И они пошли за ней, такие же дрожащие, жалкие, прижимая детей, но уже с робко разливавшейся по мертвенным лицам краской надежды. А из кухни, из прихожей все шли, шли и шли, старые, молодые, мужчины, женщины, дети. Переполнили комнаты, заняли мебель, сидели на подоконниках, на полу, на столах, под роялем. Воздух сделался густой, тяжелый.
День точно опрокинулся; веселое, смешливое, беспричинно радостное исчезло; глянуло что–то большое, угрюмое и бессмысленное. Но Наташе некогда было думать. Достали все белье из комода, разодрали на полотнища и отдали детям: они были почти голые, так как с ними прибежали впопыхах.
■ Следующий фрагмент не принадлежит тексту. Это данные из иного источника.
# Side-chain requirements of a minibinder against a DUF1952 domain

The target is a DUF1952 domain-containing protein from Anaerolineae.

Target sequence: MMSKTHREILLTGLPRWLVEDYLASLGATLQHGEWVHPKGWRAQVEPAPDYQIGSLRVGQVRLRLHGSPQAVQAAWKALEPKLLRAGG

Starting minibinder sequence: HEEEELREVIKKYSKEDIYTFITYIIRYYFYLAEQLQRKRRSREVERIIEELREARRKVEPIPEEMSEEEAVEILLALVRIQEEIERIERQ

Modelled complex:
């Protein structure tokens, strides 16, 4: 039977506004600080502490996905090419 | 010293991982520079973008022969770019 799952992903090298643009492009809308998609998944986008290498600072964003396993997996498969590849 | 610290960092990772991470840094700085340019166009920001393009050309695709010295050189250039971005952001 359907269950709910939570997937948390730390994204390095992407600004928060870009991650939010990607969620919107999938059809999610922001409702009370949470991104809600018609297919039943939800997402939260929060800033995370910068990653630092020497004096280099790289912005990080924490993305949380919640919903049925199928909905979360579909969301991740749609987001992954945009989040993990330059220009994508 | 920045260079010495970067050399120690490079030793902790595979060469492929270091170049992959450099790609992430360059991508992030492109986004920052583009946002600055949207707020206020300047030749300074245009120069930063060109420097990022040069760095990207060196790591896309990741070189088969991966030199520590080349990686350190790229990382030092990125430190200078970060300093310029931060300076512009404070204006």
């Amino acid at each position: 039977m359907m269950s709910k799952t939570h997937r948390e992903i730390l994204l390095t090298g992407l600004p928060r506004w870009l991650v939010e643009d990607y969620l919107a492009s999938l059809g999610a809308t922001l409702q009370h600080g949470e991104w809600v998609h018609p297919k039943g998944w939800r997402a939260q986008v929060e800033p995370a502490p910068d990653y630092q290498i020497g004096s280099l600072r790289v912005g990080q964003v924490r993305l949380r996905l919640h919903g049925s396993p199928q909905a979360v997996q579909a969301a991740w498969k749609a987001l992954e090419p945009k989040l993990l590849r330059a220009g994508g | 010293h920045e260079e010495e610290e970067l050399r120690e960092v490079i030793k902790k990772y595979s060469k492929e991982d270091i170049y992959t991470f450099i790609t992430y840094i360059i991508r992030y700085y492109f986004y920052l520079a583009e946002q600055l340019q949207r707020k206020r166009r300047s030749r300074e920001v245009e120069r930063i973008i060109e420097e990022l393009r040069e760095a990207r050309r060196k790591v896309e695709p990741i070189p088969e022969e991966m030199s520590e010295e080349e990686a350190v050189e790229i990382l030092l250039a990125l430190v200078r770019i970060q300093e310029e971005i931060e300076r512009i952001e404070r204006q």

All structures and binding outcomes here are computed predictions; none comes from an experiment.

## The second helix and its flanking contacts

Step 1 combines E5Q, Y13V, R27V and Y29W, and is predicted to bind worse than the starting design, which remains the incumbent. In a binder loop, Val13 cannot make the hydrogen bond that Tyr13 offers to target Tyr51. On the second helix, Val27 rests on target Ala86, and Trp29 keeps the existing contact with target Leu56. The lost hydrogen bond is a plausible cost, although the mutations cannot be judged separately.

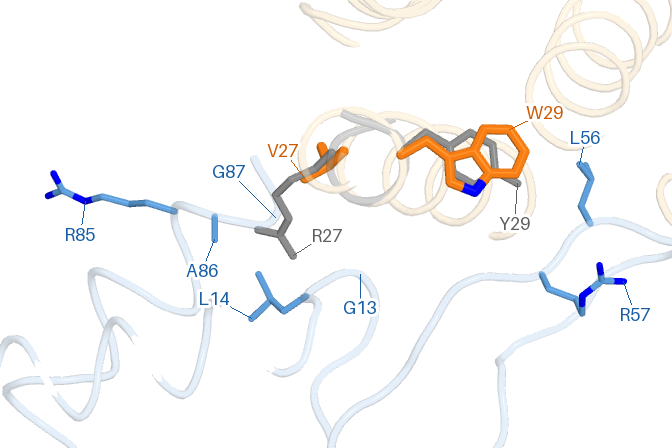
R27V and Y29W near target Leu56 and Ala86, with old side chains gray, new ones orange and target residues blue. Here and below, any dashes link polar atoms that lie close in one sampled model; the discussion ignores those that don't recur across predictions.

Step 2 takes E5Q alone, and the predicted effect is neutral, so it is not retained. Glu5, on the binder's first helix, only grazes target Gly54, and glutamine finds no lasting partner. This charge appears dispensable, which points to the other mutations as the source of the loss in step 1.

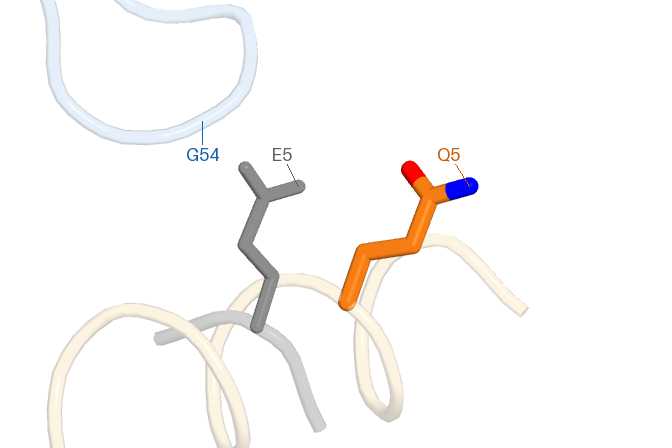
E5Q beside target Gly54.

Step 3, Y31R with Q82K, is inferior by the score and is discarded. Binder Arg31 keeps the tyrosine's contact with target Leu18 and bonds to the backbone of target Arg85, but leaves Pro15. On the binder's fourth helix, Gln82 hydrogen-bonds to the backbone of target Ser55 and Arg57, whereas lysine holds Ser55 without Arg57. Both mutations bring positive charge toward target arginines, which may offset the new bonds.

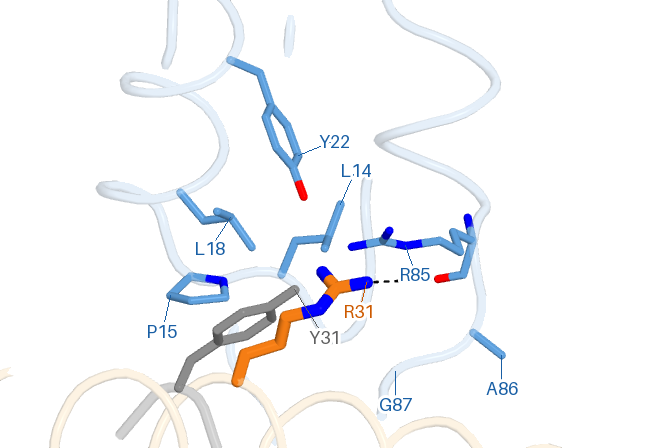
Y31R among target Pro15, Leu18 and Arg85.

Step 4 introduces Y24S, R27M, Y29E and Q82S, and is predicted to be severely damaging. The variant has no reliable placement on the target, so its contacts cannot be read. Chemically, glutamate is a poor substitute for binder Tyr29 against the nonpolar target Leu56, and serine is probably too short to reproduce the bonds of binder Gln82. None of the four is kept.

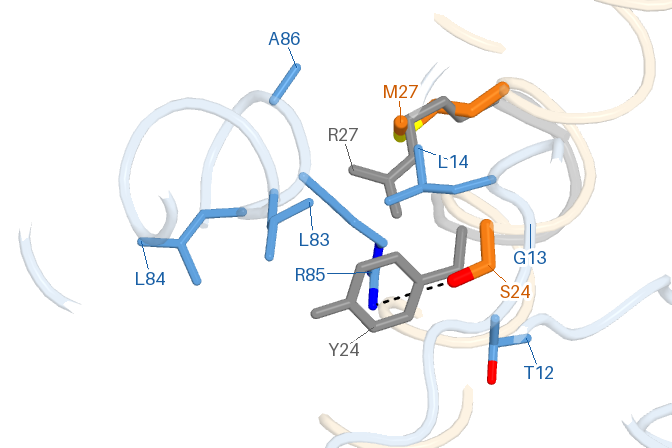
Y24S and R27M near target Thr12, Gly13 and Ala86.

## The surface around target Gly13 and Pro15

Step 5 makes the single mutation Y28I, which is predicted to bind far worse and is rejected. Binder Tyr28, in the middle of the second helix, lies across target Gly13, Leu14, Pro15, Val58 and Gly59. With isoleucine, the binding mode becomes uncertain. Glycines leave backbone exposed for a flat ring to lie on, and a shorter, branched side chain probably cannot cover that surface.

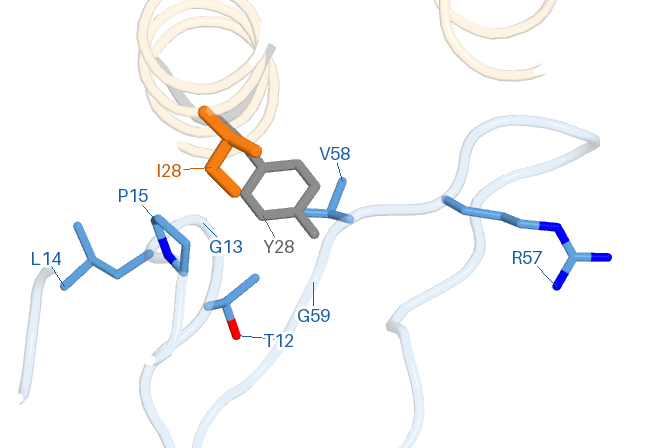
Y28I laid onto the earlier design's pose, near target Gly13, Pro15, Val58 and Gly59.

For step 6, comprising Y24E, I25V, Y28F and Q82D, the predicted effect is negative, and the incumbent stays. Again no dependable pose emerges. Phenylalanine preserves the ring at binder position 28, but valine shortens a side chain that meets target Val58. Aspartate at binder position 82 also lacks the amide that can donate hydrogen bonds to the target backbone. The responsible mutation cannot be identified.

Цыганкова, с чертой властности, настойчивости и непреклонности на красивом, гордом лице, распоряжалась, и дело кипело. Она чувствовала себя так, как будто надо было перевязывать раненых, стонавших и ползавших по окровавленной земле.
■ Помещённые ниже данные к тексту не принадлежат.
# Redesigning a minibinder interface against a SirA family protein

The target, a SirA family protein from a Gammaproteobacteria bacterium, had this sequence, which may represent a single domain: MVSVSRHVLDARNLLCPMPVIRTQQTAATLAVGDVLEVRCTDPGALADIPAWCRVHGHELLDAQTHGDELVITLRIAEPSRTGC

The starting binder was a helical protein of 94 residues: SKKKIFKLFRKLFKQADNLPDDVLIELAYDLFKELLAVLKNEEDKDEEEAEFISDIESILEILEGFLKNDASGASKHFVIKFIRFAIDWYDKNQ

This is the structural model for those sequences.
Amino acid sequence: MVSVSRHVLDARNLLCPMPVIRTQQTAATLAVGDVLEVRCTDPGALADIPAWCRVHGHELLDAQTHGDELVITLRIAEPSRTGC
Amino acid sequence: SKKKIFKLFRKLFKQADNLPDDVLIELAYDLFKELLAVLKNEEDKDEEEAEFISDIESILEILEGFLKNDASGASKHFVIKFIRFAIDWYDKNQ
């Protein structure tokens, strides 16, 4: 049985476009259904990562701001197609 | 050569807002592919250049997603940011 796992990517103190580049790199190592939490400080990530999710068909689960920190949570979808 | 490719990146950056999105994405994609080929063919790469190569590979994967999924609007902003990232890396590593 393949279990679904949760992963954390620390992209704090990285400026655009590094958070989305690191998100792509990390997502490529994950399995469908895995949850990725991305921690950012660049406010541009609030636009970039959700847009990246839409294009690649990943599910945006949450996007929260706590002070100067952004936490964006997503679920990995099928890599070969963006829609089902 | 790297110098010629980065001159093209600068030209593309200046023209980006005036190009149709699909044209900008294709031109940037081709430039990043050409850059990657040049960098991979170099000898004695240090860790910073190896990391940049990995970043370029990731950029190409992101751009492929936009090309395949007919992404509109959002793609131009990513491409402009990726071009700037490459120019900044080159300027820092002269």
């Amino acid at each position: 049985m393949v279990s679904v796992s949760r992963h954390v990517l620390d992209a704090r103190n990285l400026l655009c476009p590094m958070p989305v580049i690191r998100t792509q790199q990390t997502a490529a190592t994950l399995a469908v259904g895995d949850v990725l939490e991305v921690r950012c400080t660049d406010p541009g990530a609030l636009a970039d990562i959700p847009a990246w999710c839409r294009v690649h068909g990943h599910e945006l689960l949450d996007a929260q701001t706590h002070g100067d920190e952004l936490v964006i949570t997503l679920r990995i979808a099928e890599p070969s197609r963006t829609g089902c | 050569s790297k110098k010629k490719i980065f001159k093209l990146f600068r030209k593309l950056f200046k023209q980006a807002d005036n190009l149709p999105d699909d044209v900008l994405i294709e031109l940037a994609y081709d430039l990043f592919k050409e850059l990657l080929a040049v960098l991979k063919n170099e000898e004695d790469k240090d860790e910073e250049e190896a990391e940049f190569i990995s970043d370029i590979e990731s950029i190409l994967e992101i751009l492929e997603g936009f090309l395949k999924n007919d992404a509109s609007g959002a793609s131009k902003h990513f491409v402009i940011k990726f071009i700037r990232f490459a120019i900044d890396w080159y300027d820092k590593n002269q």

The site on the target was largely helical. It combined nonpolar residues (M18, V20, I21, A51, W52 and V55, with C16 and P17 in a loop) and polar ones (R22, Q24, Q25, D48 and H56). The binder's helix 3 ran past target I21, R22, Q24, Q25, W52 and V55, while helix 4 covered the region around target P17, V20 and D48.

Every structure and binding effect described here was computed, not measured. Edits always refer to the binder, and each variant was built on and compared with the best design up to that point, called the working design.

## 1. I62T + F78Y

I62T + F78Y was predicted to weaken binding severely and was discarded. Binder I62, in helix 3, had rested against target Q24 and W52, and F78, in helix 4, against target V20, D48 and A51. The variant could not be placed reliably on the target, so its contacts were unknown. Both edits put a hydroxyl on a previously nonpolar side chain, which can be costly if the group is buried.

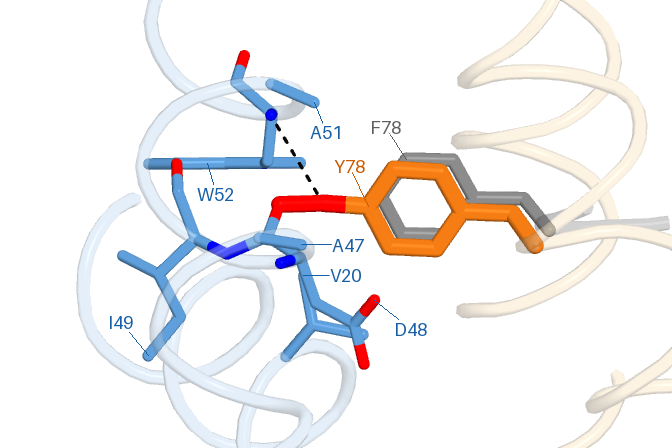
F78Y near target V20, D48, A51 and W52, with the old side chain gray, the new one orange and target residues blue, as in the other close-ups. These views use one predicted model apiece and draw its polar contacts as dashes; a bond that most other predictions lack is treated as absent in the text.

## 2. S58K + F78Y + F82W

Поставили самовары, кипятили в кубах и кастрюлях воду, собрали все, что было можно, в доме, кормили детей, поили чаем. И дом стал похож на бивуак, на раскинувшийся стан, над которым стоял сдержанный говор и гомон. Люди сбивались группами, шепотом говорили. Капризничали дети. Стены и плотно закрытые двери заслоняли совершавшееся в городе, и своя быстро сложившаяся жизнь с минутными интересами продолжалась в квартире; роняли самоварную крышку или, со звоном разбиваясь, падал стакан, все вздрагивали и с испугом переводили глаза на окна и двери.